Combining Types and Predicates, 76.9% of all 5,545 terms in the dataset fall in the fewer-than-1,000-domain bucket. Viewed one way, this looks like a vocabulary inflated with unused terms. Viewed another way, it reflects a deliberate design philosophy: Schema.org has long been developed by extending the vocabulary to cover specialized domains - even ones with limited publishing communities - because the semantic web's value depends on having precise vocabulary available when it is needed.

The data now makes this tradeoff visible at scale. A developer or toolmaker can distinguish between terms that are low-adoption because they are niche but well-established (medical schemas, government schemas) and terms that are low-adoption because they are recently introduced or have not attracted an implementing community. The monthly cadence means that distinction will become more informative over time: a term sitting at fewer than 1,000 domains that begins moving into the 1,000 to 10,000 bucket within two or three releases is gaining traction; one that remains stationary is not.
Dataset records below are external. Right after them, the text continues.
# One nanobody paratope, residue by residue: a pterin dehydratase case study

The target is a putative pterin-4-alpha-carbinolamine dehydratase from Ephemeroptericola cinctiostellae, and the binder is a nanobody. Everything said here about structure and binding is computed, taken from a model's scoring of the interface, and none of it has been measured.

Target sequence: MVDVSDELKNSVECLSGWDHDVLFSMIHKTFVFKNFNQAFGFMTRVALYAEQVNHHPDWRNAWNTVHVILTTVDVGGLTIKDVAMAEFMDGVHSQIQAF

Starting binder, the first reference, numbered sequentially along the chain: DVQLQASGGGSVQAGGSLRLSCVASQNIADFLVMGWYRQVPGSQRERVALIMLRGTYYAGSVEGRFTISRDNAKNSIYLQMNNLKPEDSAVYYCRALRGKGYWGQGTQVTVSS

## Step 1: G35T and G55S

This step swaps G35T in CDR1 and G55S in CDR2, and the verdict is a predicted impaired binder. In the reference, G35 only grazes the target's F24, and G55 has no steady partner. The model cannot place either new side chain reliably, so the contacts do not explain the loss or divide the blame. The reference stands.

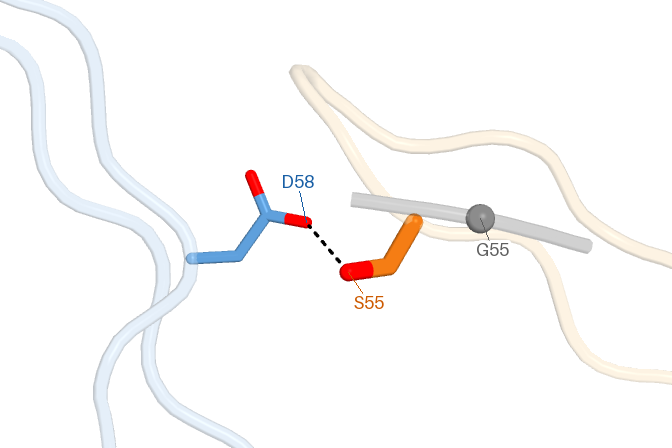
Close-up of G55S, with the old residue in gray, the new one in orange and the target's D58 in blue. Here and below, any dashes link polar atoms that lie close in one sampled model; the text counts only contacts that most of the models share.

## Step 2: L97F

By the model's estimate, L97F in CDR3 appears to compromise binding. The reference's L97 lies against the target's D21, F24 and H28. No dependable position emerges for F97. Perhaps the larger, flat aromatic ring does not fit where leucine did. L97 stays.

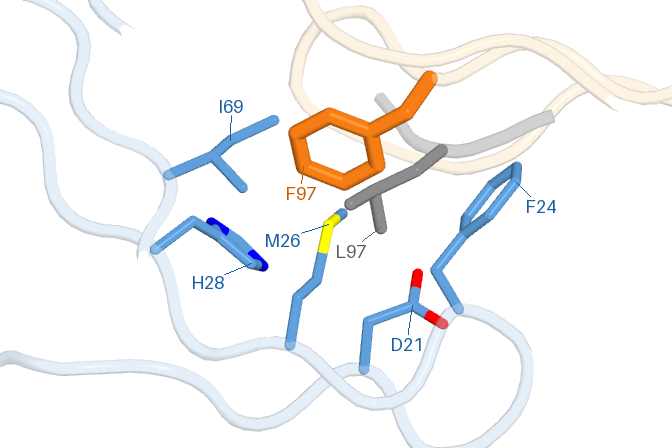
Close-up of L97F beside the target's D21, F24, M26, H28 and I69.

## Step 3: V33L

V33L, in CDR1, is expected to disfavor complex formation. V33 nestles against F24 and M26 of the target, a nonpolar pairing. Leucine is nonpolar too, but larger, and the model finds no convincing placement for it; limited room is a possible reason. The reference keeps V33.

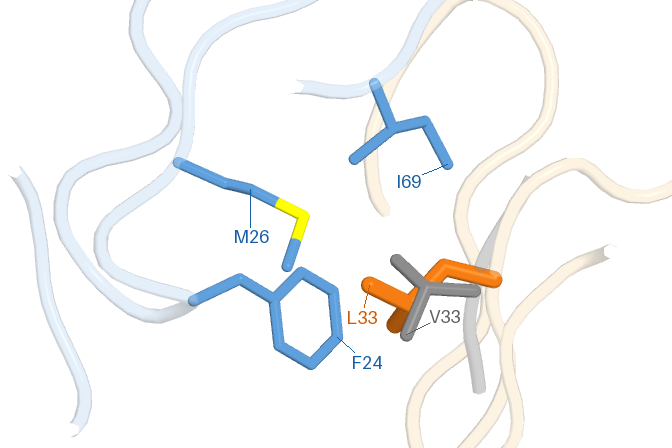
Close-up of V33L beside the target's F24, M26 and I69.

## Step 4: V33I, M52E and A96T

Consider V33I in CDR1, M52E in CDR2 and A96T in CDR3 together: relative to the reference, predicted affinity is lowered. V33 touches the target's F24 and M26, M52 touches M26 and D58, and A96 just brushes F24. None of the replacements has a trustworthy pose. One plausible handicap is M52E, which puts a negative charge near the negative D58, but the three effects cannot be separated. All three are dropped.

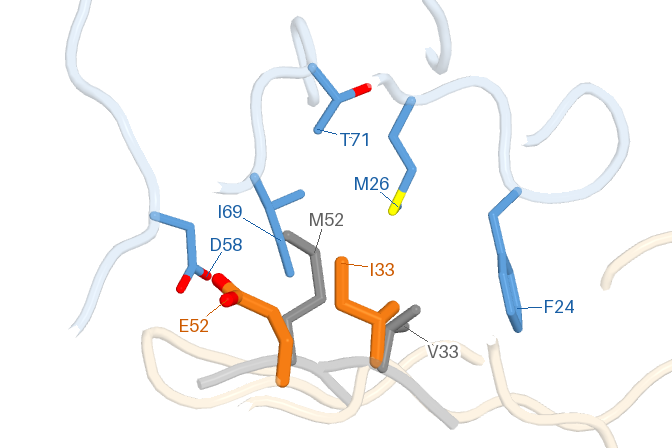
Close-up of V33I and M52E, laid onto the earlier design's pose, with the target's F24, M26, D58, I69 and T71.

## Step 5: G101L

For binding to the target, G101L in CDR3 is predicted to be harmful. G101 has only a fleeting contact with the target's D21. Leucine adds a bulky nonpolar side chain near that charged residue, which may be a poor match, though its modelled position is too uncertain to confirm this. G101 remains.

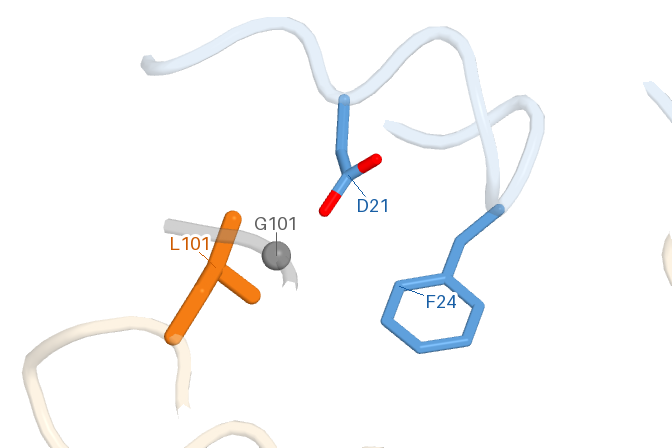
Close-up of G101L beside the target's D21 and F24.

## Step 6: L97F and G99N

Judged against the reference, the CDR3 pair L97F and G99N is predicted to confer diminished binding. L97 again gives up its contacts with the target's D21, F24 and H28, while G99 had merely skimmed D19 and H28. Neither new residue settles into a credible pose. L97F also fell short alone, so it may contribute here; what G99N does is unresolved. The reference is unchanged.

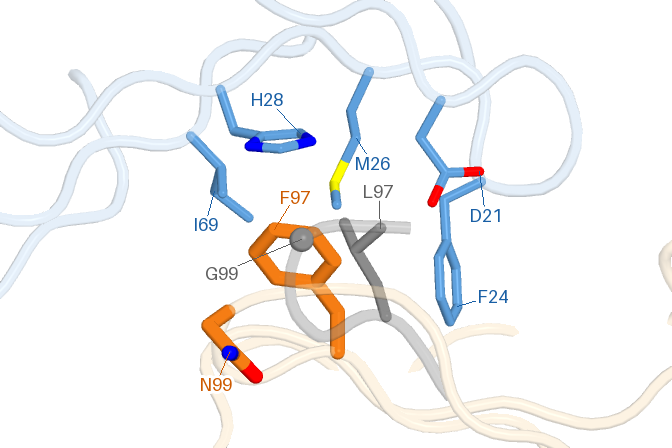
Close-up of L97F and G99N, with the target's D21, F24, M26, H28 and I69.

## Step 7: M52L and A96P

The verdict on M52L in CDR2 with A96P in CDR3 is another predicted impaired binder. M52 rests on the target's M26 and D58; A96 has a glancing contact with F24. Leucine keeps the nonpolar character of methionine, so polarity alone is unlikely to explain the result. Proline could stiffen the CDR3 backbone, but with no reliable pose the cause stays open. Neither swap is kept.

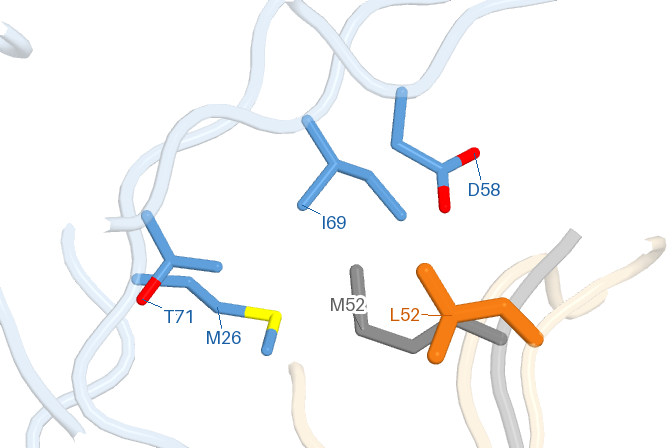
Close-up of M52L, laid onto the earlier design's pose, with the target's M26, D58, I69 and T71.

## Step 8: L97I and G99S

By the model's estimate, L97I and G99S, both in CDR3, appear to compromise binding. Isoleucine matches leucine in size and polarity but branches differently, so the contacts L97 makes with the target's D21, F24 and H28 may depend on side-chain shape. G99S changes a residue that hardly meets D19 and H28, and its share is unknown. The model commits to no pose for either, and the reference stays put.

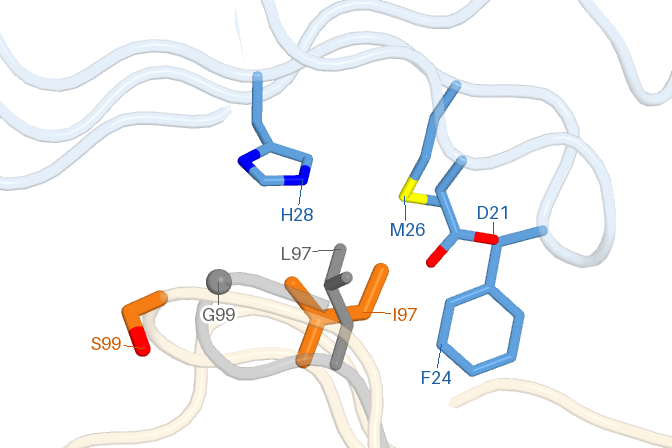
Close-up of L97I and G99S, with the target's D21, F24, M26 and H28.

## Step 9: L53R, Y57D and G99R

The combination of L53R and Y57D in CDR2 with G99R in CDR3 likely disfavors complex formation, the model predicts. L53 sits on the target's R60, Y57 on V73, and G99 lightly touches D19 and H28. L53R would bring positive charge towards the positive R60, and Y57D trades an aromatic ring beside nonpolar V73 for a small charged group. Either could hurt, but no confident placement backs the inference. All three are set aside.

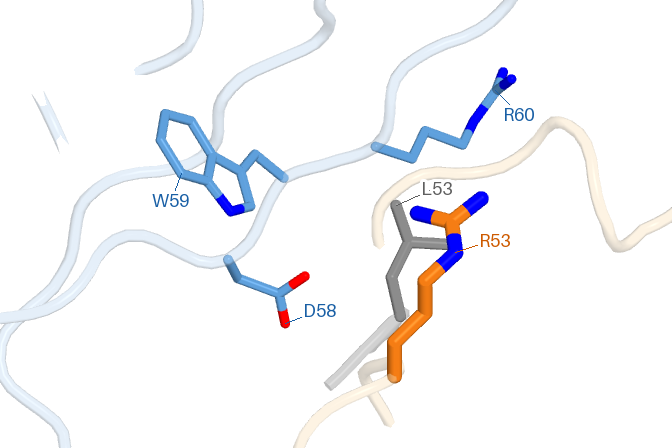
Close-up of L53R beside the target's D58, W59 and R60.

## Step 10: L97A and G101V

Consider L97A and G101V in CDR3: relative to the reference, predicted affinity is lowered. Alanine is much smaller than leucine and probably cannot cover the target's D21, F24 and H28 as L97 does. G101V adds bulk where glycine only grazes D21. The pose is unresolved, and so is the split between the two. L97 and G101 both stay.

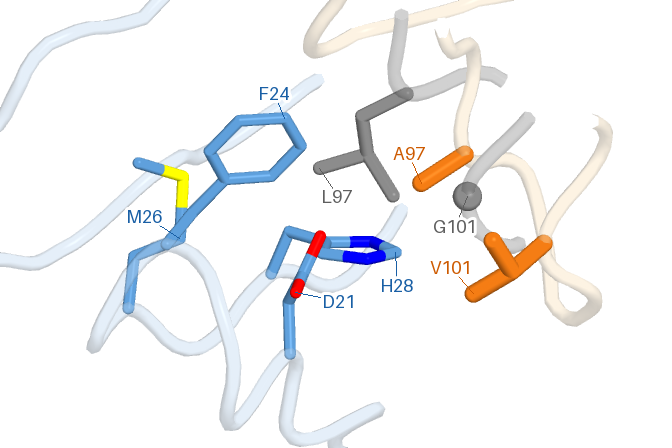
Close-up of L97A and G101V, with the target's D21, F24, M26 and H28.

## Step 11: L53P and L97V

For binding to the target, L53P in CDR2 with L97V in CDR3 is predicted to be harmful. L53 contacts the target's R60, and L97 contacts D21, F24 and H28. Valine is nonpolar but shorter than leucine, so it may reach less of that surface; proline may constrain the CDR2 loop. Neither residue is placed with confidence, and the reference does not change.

The concentration at the top is equally stark: 43 terms - 12 Types and 31 Predicates - in the 10 million-plus bucket represent fewer than 0.8% of the total vocabulary. These 43 terms are the common language of the structured web. Everything else is either a specialist dialect or an aspiration.

Timeline

Summary

Who: Schema.org and Google, with Ryan Levering (Google software engineer) leading the technical implementation and Dan Brickley (Schema.org coordinator) identified as the long-standing advocate for the release.

What: The first public dataset of aggregate usage statistics for Schema.org vocabulary terms, covering 958 Types and 4,587 Properties across millions of domains, organized into six domain count buckets. The data is available in CSV, JSON, and summary JSON formats on the Schema.org GitHub repository, and will be updated monthly.

When: The dataset was announced on June 4, 2026, on the Schema.org blog, with the first release covering May 2026 data. Monthly updates are planned going forward.

Where: The data is published on the official Schema.org GitHub repository and will also appear inline on Schema.org term pages. The underlying data comes from Google's public web crawling infrastructure.

Why: Understanding real-world adoption of structured data vocabulary is essential for developers, publishers, SEO practitioners, plugin builders, and researchers. Without aggregate crawl-scale data, decisions about which terms to implement had relied on indirect signals rather than measurement. The release also responds to a transparency gap that Dan Brickley had sought to address for years, and invites other crawlers to contribute their own statistics in the same open format.